-- WHAT IS EXPECTED --
Extract every line of the material that holds the string "SARRYLERIVRKAEQYEDPRQMEGIALAIWEAIVAARDEGESVSSLRELLPDTPFFRDVWRLVLERLAAQ".
+++
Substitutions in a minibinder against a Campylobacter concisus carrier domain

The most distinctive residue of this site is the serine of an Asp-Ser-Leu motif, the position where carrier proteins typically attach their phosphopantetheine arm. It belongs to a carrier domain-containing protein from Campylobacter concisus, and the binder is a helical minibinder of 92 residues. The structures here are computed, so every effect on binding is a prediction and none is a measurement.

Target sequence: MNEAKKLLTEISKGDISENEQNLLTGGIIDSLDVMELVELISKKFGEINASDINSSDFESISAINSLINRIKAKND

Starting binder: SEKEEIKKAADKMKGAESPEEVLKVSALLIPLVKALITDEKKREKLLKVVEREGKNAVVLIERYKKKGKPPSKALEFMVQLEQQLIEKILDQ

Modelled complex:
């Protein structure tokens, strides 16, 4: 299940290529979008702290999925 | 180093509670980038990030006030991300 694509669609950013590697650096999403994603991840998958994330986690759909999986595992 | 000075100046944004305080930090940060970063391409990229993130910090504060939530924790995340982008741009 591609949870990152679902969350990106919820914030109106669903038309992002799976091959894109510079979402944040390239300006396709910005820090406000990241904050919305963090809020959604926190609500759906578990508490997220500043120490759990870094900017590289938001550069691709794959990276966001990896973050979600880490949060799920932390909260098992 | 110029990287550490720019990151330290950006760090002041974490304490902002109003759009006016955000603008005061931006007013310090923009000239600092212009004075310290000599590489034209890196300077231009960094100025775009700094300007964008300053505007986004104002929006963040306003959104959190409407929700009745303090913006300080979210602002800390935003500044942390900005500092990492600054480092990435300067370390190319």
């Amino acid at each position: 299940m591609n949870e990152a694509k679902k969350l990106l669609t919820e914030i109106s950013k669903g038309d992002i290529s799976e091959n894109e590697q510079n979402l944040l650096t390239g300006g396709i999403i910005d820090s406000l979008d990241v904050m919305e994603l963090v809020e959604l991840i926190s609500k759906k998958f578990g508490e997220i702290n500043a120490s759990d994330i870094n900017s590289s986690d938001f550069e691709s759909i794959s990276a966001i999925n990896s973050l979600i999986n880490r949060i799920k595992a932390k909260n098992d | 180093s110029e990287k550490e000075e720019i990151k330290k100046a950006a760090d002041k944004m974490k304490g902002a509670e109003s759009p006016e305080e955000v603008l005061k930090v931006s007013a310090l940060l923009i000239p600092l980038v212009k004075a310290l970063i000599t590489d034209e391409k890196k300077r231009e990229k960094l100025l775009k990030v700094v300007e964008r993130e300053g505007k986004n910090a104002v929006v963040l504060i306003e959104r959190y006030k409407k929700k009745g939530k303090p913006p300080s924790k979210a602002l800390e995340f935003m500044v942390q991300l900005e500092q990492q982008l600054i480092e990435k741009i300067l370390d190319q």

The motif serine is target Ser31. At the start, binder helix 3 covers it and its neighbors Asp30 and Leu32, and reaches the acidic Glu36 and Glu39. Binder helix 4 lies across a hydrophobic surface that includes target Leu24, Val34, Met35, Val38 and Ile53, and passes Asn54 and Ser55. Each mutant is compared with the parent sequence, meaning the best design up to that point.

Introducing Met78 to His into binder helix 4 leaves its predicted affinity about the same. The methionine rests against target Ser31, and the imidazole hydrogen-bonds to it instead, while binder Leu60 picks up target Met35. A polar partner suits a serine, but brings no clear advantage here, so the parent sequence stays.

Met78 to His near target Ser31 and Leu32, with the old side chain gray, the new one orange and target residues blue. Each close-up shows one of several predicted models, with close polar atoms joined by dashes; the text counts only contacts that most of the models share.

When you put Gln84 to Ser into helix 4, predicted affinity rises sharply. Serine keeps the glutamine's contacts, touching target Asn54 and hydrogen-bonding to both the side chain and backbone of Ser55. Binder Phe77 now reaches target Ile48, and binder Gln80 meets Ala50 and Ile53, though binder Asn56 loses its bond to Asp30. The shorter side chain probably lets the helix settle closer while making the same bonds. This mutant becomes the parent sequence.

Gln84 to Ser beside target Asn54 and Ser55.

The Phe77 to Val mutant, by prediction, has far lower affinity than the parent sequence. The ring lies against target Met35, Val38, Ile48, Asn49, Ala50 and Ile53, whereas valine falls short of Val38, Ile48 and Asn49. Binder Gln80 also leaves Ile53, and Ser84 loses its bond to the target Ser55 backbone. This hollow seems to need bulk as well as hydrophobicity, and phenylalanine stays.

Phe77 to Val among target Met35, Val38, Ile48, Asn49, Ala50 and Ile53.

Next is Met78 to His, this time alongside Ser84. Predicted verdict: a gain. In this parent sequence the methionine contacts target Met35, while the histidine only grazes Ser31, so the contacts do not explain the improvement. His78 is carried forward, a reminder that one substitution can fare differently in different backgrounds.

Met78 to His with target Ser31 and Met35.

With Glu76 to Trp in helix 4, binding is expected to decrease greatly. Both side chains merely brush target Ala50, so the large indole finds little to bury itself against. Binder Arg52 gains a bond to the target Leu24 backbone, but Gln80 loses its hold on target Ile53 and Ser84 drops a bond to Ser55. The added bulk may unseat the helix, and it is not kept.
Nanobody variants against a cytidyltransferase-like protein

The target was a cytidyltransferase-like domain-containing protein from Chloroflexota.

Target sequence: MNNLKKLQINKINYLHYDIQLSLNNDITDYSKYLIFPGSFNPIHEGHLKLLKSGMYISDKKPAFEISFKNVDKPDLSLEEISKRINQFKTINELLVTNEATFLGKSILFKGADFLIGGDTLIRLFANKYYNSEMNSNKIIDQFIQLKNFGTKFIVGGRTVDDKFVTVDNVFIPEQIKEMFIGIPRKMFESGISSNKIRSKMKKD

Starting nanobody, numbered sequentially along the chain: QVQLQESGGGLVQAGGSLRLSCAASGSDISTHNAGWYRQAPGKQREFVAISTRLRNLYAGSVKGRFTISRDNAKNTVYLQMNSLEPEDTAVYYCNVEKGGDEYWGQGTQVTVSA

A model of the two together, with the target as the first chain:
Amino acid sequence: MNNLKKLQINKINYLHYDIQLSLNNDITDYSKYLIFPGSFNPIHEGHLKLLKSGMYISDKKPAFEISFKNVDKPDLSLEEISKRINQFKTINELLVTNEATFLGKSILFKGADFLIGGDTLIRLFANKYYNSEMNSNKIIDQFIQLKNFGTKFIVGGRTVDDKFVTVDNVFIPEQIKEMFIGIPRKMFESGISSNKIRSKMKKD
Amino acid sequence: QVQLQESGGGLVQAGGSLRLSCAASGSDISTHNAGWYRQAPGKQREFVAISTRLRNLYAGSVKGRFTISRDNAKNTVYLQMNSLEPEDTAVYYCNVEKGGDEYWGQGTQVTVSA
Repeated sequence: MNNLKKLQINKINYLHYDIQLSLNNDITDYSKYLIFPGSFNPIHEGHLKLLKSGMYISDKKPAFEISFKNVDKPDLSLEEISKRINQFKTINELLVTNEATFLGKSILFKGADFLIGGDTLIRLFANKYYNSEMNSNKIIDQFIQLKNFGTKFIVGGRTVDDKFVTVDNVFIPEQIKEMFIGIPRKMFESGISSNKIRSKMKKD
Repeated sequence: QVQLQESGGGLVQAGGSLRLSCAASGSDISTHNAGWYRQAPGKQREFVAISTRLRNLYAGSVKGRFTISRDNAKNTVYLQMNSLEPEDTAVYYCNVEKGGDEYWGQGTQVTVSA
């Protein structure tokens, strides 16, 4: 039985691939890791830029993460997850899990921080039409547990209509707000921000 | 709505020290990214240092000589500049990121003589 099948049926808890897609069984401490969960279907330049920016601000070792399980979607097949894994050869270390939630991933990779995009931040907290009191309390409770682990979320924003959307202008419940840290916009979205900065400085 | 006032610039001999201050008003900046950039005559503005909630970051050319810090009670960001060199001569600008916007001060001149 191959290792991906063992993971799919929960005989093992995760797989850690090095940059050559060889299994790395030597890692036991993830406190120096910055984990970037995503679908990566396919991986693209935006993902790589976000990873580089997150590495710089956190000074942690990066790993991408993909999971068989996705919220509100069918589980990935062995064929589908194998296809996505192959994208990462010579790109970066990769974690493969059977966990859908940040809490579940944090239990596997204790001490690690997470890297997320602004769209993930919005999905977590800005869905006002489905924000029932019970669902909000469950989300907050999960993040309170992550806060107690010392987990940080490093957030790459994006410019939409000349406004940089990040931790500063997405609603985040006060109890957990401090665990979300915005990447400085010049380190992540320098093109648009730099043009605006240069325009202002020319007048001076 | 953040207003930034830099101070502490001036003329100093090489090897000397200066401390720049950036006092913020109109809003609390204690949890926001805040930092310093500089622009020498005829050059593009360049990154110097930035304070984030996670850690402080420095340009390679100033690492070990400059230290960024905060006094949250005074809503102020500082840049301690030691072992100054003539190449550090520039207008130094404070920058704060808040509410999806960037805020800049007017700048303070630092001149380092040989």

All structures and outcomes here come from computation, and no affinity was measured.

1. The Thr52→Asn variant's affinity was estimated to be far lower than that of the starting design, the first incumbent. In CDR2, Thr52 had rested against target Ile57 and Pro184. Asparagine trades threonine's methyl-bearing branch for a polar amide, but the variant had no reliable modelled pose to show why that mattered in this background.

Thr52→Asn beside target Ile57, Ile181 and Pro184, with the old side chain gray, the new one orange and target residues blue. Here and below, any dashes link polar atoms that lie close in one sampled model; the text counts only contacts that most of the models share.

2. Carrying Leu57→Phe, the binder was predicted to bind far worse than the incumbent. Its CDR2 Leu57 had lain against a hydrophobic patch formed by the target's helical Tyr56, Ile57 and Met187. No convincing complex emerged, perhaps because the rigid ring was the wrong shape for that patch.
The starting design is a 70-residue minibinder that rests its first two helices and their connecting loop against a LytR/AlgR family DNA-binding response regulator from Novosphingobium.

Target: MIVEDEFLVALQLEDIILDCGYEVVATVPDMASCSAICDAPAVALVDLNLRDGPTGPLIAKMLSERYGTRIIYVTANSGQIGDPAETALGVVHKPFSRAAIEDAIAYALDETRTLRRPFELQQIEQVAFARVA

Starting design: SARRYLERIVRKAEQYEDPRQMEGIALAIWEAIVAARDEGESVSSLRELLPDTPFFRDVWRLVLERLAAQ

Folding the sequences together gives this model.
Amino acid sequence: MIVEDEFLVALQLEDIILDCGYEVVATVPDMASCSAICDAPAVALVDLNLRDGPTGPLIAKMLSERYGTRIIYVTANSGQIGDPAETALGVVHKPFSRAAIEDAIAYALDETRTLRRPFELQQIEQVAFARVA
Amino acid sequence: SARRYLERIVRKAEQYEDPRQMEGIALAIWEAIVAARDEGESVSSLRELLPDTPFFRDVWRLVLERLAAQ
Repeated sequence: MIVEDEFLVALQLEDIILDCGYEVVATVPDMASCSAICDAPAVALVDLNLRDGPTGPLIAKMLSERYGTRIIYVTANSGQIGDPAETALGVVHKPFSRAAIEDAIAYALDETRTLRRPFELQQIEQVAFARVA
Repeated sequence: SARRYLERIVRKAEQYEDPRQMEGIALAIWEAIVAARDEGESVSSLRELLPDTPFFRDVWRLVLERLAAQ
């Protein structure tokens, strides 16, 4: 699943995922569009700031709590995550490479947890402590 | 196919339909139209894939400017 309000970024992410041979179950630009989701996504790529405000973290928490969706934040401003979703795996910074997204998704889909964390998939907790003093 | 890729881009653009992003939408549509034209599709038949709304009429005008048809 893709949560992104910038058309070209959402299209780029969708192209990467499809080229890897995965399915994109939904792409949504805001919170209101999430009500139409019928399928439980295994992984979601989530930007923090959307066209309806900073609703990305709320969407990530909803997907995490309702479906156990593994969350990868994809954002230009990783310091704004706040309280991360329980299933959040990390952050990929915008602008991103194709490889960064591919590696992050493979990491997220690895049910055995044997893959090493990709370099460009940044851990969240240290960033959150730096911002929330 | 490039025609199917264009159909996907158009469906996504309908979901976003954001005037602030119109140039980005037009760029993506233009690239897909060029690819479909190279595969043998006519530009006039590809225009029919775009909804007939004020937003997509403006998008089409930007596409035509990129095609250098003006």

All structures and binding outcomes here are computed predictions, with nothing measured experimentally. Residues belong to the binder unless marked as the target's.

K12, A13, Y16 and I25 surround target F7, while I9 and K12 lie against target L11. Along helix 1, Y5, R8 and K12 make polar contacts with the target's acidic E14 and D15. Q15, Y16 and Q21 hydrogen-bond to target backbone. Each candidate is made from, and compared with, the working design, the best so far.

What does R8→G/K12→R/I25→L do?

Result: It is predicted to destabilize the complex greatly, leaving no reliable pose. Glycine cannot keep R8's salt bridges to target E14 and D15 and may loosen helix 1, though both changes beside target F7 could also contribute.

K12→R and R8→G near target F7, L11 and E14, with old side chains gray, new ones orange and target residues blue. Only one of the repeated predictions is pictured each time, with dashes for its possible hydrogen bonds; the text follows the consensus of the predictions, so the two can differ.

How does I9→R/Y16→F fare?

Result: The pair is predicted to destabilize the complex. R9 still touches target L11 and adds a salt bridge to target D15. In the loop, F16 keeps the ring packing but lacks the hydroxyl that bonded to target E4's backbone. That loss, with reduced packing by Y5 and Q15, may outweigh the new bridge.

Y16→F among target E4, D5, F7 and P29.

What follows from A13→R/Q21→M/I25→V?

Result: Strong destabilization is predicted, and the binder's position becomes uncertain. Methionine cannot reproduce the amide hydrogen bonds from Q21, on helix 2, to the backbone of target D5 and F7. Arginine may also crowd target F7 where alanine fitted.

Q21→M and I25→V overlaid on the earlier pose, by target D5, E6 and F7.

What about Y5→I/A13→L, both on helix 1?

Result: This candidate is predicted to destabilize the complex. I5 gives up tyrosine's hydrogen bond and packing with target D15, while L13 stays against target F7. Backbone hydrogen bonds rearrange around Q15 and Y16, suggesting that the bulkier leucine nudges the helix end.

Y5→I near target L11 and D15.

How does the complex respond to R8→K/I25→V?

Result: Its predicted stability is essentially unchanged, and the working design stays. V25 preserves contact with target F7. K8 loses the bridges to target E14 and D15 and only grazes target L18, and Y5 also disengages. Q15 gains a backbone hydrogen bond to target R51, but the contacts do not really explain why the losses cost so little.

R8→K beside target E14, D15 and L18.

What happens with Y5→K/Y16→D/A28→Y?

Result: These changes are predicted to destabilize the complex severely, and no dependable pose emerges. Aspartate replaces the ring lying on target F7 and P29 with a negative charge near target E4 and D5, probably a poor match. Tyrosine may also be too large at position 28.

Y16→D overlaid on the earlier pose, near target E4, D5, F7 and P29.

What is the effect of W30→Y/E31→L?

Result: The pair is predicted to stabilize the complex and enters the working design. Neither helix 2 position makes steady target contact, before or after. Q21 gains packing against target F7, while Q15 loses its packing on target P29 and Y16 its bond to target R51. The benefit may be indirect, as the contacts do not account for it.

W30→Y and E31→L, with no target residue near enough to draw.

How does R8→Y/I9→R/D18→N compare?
+++
-- ANSWER SPACE --
Starting design: SARRYLERIVRKAEQYEDPRQMEGIALAIWEAIVAARDEGESVSSLRELLPDTPFFRDVWRLVLERLAAQ
Amino acid sequence: SARRYLERIVRKAEQYEDPRQMEGIALAIWEAIVAARDEGESVSSLRELLPDTPFFRDVWRLVLERLAAQ
Repeated sequence: SARRYLERIVRKAEQYEDPRQMEGIALAIWEAIVAARDEGESVSSLRELLPDTPFFRDVWRLVLERLAAQ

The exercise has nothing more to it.